Only the lines from the line containing "Met50Tyr and Asn54Asp" to the end of the entries should be repeated, exactly as they appear.

Top of Data to use

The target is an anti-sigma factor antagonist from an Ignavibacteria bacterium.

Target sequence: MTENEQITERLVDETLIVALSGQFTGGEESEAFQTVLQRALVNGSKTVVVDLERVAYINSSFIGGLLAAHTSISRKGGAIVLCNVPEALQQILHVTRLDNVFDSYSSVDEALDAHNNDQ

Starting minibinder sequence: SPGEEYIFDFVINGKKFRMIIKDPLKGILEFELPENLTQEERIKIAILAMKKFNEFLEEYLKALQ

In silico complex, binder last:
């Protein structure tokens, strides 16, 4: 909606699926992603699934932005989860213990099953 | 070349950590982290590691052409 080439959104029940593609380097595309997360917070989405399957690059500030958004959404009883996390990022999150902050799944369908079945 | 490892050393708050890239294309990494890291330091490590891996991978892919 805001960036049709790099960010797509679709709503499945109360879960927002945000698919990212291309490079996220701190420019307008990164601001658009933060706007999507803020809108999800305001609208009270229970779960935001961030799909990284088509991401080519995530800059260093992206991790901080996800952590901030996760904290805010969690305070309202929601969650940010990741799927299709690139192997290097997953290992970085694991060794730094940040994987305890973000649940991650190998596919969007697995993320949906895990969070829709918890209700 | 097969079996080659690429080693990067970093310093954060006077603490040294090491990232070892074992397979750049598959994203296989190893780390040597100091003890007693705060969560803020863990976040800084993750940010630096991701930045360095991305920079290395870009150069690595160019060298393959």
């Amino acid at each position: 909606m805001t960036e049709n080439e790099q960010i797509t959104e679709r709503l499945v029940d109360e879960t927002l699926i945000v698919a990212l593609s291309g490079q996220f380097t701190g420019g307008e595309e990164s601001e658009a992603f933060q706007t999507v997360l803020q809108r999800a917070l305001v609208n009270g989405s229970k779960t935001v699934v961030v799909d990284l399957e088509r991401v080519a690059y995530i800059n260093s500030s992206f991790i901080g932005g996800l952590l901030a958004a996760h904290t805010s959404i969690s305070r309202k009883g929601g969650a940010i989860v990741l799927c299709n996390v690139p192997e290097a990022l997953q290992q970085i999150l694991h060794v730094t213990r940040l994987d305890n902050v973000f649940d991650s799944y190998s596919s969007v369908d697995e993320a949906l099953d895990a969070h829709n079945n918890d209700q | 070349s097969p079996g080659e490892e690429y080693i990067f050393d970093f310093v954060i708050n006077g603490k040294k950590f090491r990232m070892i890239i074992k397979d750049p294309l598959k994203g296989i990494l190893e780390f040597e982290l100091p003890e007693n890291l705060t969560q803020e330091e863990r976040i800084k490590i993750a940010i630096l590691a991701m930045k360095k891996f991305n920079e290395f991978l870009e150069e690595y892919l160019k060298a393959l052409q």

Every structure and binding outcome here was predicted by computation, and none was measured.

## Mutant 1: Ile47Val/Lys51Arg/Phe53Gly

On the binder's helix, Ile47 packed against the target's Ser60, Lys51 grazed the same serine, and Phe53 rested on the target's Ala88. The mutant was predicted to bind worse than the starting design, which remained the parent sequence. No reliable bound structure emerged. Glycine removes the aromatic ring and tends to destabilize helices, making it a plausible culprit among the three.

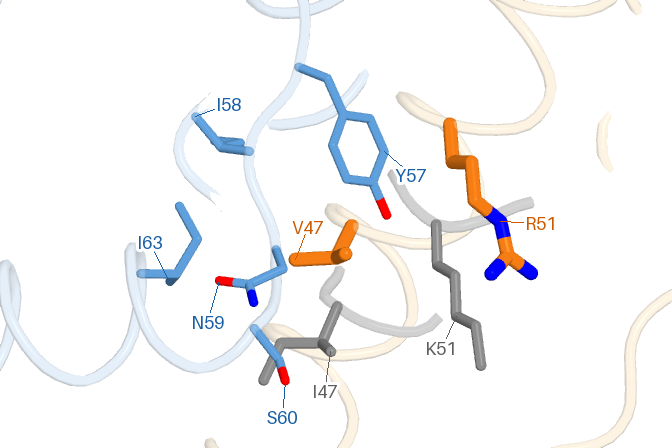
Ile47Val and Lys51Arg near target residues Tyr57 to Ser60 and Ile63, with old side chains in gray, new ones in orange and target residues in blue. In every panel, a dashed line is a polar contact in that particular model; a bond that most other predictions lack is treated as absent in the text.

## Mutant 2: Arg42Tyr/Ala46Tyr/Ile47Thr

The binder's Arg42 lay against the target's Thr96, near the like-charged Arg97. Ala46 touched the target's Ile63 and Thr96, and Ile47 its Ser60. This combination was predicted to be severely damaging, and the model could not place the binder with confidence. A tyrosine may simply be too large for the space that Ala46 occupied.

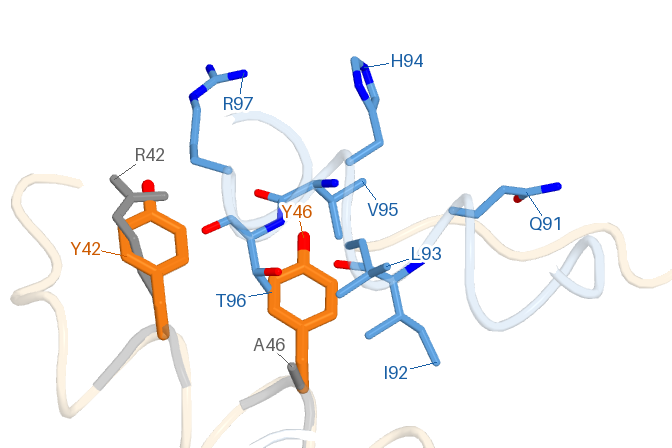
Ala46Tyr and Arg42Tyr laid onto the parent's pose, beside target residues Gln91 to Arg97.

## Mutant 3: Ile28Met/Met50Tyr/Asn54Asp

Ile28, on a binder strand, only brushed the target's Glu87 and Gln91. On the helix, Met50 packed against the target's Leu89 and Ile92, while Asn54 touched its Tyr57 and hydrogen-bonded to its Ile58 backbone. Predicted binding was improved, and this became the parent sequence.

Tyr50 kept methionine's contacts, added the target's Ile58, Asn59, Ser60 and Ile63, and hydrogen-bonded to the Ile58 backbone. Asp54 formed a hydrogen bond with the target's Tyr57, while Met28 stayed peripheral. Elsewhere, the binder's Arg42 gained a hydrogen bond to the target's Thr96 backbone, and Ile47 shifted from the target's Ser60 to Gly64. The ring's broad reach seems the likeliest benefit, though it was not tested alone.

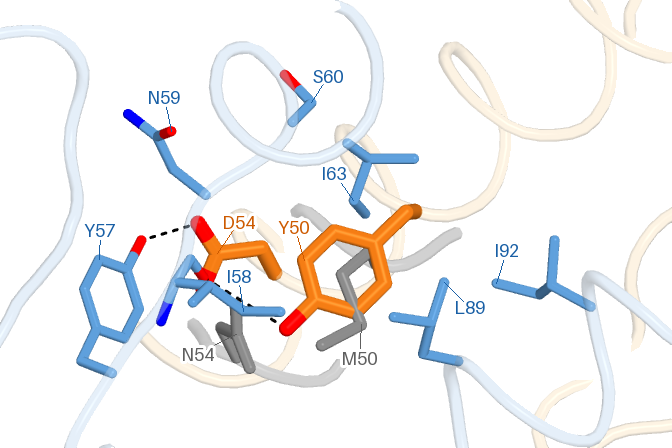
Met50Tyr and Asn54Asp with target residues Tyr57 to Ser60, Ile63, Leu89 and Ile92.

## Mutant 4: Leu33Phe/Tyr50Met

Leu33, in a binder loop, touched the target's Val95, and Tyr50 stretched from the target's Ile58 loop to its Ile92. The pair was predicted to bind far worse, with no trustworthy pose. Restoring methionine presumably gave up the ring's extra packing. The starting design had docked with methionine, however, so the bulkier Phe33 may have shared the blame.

Bottom of Data to use

# Task result:
Met50Tyr and Asn54Asp with target residues Tyr57 to Ser60, Ile63, Leu89 and Ile92.

## Mutant 4: Leu33Phe/Tyr50Met

Leu33, in a binder loop, touched the target's Val95, and Tyr50 stretched from the target's Ile58 loop to its Ile92. The pair was predicted to bind far worse, with no trustworthy pose. Restoring methionine presumably gave up the ring's extra packing. The starting design had docked with methionine, however, so the bulkier Phe33 may have shared the blame.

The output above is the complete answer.